> _Work required_: Lines from the one with "How does this design sit?" up to and including the one with "Heavy Y110→L beside" are to be copied exactly from the records below, without their pictures.

> _Material shown_:
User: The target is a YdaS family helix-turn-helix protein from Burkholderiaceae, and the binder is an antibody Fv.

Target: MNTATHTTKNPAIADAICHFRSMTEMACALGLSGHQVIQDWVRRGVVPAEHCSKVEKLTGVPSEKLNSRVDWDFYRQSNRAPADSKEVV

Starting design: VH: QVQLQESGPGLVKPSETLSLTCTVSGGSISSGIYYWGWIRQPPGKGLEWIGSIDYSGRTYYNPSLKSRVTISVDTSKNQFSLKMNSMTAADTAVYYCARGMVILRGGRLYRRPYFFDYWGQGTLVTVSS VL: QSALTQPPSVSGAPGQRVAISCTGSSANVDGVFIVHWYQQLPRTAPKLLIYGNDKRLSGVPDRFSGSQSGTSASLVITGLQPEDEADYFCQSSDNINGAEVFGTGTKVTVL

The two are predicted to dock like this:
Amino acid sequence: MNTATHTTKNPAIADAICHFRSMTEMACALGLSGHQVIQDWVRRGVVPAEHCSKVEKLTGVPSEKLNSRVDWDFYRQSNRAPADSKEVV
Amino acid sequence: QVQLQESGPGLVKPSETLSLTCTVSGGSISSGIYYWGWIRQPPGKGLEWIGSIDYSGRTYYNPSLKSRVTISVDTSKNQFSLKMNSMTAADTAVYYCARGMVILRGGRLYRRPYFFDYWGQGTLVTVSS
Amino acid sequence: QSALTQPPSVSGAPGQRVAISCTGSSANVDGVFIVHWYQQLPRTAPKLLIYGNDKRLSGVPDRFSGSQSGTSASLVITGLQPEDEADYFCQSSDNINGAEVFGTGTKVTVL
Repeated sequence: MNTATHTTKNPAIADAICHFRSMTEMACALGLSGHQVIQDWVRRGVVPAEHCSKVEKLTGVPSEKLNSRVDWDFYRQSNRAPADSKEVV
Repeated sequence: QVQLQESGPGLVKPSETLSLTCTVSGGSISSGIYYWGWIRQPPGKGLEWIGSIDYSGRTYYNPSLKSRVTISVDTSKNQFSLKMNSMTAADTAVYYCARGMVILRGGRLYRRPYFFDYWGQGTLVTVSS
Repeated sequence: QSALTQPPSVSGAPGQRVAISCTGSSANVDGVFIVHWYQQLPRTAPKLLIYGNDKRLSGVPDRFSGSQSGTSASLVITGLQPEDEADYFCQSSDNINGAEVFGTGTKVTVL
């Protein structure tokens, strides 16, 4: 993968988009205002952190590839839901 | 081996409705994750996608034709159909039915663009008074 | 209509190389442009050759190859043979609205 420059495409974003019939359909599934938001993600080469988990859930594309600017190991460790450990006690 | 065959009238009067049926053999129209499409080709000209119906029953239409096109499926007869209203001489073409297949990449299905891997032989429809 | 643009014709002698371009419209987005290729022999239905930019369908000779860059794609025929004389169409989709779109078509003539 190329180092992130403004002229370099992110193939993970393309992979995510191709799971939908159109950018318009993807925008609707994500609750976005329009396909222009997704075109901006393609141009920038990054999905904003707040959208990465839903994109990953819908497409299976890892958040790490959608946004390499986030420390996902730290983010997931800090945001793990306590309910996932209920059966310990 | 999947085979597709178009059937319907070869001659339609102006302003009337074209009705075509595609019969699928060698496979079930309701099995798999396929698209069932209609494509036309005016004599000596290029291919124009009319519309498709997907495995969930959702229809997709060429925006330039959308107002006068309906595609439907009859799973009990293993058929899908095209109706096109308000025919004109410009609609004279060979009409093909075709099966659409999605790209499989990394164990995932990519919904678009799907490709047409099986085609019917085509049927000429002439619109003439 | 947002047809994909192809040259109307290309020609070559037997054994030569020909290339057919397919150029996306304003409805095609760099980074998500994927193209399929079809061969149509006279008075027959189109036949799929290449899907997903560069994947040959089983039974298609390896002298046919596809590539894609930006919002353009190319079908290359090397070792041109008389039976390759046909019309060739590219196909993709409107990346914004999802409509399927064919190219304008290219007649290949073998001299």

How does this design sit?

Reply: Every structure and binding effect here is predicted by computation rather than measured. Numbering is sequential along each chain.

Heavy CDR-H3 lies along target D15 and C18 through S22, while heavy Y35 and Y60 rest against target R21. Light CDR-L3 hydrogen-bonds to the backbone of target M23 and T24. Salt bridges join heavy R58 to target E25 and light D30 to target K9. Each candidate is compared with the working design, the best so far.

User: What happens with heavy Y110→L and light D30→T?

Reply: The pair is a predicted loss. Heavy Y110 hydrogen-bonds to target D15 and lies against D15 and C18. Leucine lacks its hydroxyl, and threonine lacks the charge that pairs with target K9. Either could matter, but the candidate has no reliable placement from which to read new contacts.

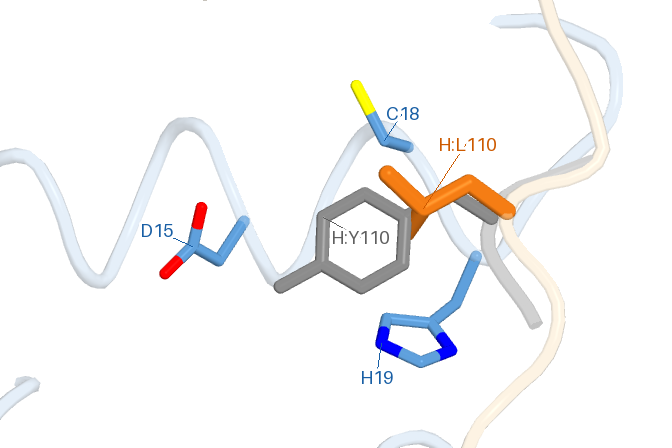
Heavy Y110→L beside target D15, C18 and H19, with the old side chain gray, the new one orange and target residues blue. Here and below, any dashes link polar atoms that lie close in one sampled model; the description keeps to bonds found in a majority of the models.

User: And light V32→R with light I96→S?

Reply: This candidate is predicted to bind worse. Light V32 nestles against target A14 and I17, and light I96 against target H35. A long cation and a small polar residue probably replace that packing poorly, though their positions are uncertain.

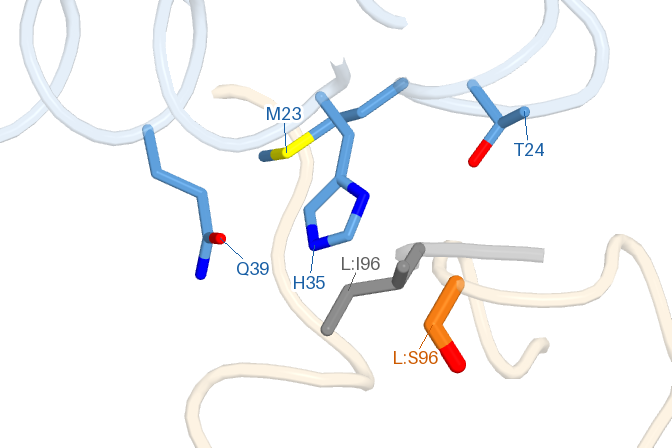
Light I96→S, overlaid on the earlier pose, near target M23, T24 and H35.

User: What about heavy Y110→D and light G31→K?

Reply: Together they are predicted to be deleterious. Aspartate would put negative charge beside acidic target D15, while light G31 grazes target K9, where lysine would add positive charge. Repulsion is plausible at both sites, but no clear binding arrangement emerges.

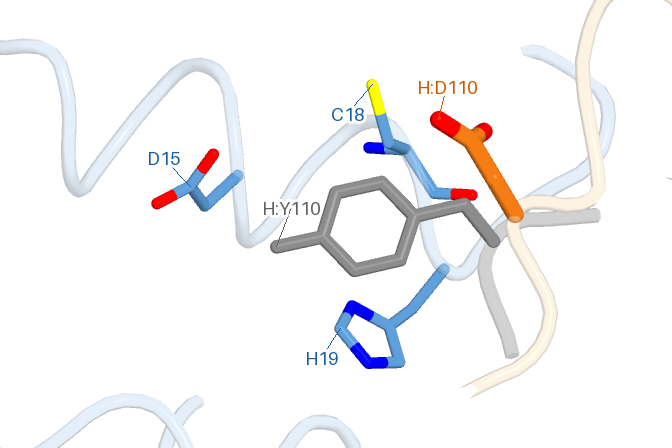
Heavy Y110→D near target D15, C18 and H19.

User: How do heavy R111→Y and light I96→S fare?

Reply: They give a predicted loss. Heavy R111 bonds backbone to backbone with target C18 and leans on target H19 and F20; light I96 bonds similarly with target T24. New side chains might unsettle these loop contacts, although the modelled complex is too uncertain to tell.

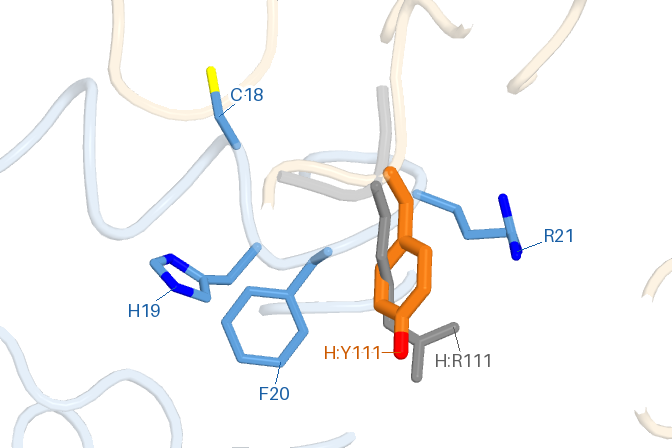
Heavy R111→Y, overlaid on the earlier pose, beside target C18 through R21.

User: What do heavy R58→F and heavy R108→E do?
--
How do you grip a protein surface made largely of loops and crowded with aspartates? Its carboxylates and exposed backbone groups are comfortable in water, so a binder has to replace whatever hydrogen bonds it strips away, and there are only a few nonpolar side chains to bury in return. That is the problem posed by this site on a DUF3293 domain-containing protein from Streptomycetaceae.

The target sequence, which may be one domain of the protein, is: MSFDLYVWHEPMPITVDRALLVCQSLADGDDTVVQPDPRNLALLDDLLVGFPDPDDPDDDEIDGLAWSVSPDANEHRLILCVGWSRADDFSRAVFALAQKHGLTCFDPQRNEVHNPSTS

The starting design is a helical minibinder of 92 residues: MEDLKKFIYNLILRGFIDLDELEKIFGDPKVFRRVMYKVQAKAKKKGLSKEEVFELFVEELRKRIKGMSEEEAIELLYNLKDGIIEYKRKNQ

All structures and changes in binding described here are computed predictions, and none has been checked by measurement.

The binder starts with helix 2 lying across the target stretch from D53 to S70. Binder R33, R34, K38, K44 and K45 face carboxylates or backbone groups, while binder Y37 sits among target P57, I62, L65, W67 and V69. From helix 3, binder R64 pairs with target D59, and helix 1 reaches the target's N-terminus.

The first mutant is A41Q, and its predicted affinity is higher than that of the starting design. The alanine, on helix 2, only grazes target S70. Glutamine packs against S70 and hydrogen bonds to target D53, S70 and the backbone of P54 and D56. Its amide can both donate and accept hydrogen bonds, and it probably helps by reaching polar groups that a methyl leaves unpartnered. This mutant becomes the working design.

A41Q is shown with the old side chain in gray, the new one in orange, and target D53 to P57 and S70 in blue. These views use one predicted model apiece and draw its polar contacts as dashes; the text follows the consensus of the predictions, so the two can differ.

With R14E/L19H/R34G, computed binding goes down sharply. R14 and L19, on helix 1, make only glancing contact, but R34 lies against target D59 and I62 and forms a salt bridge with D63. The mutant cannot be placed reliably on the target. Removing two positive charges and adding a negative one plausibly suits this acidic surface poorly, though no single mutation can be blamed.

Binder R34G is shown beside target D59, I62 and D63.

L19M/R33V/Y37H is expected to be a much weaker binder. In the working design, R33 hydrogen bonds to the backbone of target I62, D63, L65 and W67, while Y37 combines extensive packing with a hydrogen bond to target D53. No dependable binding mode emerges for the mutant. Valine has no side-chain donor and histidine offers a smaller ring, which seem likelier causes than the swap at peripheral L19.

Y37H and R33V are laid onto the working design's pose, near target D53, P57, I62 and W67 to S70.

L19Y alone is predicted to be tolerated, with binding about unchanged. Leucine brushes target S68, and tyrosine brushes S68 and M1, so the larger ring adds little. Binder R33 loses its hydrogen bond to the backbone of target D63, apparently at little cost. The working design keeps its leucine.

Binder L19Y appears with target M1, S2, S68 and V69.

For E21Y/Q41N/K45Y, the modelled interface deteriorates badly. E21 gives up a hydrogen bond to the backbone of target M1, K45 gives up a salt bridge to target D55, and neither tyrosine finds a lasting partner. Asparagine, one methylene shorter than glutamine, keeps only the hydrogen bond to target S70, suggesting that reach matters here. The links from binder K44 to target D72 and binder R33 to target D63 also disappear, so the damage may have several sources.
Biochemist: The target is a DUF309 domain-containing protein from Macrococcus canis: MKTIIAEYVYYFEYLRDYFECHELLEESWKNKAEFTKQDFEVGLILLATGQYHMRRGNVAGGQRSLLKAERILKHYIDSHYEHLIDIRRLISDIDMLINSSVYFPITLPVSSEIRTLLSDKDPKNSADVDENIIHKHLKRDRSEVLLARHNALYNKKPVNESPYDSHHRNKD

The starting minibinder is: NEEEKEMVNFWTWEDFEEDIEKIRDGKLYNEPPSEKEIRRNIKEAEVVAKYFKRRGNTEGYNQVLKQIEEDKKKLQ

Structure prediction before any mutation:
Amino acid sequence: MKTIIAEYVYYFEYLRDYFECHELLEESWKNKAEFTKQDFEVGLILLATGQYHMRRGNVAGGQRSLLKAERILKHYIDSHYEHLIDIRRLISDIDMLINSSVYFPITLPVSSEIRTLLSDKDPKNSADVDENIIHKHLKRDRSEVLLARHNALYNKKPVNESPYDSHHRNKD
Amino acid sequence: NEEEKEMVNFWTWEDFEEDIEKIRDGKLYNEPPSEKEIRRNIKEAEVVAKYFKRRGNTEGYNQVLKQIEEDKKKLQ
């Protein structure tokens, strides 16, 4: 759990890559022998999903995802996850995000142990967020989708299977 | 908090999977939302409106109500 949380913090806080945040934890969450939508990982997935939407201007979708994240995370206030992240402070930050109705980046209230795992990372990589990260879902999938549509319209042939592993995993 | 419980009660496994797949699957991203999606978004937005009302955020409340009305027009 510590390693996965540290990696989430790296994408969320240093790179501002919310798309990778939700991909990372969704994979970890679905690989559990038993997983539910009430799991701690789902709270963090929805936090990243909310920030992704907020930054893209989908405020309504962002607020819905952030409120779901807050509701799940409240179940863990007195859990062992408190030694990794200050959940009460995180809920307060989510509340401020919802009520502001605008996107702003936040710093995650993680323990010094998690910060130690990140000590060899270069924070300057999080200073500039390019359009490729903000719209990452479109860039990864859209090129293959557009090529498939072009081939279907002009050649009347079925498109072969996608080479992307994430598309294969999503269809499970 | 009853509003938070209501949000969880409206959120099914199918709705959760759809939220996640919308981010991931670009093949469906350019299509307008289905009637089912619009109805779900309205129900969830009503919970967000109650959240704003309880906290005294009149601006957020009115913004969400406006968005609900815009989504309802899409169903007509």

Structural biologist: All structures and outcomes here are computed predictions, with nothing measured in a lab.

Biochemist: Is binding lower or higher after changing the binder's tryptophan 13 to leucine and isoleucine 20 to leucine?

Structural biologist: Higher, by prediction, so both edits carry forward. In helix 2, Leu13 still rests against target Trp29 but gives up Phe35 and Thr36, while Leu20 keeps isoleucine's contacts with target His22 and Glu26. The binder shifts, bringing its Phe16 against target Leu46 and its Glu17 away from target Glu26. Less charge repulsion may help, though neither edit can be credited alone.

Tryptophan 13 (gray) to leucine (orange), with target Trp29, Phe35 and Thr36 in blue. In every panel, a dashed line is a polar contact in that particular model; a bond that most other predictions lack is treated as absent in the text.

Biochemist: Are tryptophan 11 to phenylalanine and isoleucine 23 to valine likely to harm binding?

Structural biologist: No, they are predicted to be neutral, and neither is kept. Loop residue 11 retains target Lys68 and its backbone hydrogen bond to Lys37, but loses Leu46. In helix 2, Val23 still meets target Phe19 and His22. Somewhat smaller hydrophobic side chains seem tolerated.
--
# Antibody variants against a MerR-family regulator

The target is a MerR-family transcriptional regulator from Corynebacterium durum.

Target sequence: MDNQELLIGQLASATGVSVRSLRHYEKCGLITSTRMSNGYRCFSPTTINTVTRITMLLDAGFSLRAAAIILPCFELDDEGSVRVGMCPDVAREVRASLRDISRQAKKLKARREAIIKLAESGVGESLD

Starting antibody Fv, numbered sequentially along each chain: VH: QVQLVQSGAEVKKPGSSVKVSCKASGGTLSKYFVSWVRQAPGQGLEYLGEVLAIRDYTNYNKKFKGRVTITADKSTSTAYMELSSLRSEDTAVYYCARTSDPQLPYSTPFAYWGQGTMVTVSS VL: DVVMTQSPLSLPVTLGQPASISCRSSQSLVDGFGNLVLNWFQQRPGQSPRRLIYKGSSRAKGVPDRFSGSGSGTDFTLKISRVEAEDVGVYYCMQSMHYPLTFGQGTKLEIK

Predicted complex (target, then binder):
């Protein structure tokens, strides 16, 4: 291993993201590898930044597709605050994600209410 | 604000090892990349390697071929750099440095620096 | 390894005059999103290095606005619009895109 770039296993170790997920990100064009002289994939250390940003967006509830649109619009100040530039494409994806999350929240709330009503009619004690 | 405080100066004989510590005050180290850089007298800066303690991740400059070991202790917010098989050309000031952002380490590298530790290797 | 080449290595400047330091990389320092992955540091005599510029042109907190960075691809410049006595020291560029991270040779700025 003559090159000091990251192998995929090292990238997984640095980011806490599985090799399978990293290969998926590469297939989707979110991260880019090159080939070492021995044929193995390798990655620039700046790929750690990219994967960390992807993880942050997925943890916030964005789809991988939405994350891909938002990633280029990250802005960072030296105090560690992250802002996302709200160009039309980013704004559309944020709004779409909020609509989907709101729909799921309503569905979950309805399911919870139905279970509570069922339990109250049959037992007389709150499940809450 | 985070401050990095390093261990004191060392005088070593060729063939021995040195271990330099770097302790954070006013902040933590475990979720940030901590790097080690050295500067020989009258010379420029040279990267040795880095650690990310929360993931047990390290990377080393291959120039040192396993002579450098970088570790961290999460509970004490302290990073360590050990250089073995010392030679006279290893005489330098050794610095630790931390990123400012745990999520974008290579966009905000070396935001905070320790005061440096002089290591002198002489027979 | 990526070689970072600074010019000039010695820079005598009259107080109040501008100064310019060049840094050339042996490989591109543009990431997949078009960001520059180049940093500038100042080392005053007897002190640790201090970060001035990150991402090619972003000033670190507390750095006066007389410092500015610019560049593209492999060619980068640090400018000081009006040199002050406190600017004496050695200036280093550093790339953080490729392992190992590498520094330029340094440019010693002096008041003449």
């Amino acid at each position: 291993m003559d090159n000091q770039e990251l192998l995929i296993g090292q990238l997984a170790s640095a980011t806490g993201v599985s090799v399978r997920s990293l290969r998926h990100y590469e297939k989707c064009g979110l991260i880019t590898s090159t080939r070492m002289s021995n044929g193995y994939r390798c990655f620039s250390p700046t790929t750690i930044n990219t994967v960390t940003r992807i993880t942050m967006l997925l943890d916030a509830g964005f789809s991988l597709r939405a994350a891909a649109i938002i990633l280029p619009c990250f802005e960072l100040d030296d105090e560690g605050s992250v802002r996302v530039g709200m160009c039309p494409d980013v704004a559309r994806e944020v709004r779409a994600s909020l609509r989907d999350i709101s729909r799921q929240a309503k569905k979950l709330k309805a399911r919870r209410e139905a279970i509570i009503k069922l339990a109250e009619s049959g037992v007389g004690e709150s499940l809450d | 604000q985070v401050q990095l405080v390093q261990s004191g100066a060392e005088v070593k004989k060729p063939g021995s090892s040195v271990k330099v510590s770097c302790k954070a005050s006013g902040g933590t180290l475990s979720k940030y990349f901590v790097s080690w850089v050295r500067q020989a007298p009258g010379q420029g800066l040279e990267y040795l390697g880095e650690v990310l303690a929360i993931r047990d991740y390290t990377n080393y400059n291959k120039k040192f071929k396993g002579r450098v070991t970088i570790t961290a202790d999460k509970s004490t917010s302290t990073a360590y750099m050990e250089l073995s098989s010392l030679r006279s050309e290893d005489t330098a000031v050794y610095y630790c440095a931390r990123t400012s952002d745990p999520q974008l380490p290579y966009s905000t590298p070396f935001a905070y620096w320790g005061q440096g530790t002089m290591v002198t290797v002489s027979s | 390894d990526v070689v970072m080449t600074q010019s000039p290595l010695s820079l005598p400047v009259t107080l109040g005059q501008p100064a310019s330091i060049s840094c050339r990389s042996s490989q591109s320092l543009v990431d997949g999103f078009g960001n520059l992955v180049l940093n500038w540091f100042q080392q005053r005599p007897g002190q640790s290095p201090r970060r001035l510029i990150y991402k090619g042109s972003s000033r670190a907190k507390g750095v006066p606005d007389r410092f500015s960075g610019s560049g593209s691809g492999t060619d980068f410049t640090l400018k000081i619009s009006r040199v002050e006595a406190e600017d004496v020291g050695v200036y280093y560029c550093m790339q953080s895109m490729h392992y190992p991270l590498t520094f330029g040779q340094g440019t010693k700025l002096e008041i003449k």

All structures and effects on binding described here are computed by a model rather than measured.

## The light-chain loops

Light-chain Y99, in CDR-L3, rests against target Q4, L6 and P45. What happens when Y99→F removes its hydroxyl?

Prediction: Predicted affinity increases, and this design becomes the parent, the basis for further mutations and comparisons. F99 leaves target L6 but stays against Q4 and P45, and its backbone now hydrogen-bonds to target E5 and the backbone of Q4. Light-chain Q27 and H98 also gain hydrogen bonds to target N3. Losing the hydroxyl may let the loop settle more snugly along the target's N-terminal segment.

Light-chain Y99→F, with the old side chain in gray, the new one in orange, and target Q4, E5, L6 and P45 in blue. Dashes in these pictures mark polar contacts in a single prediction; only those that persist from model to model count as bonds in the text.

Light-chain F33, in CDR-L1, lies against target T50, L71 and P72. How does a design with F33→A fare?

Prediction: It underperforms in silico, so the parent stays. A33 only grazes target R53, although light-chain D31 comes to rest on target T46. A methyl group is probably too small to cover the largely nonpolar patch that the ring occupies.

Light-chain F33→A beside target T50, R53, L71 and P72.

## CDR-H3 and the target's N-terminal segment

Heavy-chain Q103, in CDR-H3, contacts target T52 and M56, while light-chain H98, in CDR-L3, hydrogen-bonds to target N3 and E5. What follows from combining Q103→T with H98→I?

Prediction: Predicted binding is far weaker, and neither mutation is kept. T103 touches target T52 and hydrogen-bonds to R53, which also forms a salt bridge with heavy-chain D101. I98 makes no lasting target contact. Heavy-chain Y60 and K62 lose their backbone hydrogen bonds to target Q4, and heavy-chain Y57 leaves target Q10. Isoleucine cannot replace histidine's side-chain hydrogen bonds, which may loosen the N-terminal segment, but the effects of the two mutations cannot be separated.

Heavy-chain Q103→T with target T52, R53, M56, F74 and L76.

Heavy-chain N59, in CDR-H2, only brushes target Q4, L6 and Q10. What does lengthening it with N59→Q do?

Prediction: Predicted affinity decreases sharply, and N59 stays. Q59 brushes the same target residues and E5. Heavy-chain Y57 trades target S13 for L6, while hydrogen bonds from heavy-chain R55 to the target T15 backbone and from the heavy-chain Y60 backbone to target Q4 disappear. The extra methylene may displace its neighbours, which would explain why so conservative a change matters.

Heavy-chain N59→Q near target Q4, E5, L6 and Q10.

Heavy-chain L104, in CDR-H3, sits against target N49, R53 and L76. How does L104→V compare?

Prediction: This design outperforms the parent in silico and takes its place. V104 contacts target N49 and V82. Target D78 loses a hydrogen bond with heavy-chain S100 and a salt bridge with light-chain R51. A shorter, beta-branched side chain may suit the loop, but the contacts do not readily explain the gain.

> _Answer below_:
How does this design sit?

Reply: Every structure and binding effect here is predicted by computation rather than measured. Numbering is sequential along each chain.

Heavy CDR-H3 lies along target D15 and C18 through S22, while heavy Y35 and Y60 rest against target R21. Light CDR-L3 hydrogen-bonds to the backbone of target M23 and T24. Salt bridges join heavy R58 to target E25 and light D30 to target K9. Each candidate is compared with the working design, the best so far.

User: What happens with heavy Y110→L and light D30→T?

Reply: The pair is a predicted loss. Heavy Y110 hydrogen-bonds to target D15 and lies against D15 and C18. Leucine lacks its hydroxyl, and threonine lacks the charge that pairs with target K9. Either could matter, but the candidate has no reliable placement from which to read new contacts.

Heavy Y110→L beside target D15, C18 and H19, with the old side chain gray, the new one orange and target residues blue. Here and below, any dashes link polar atoms that lie close in one sampled model; the description keeps to bonds found in a majority of the models.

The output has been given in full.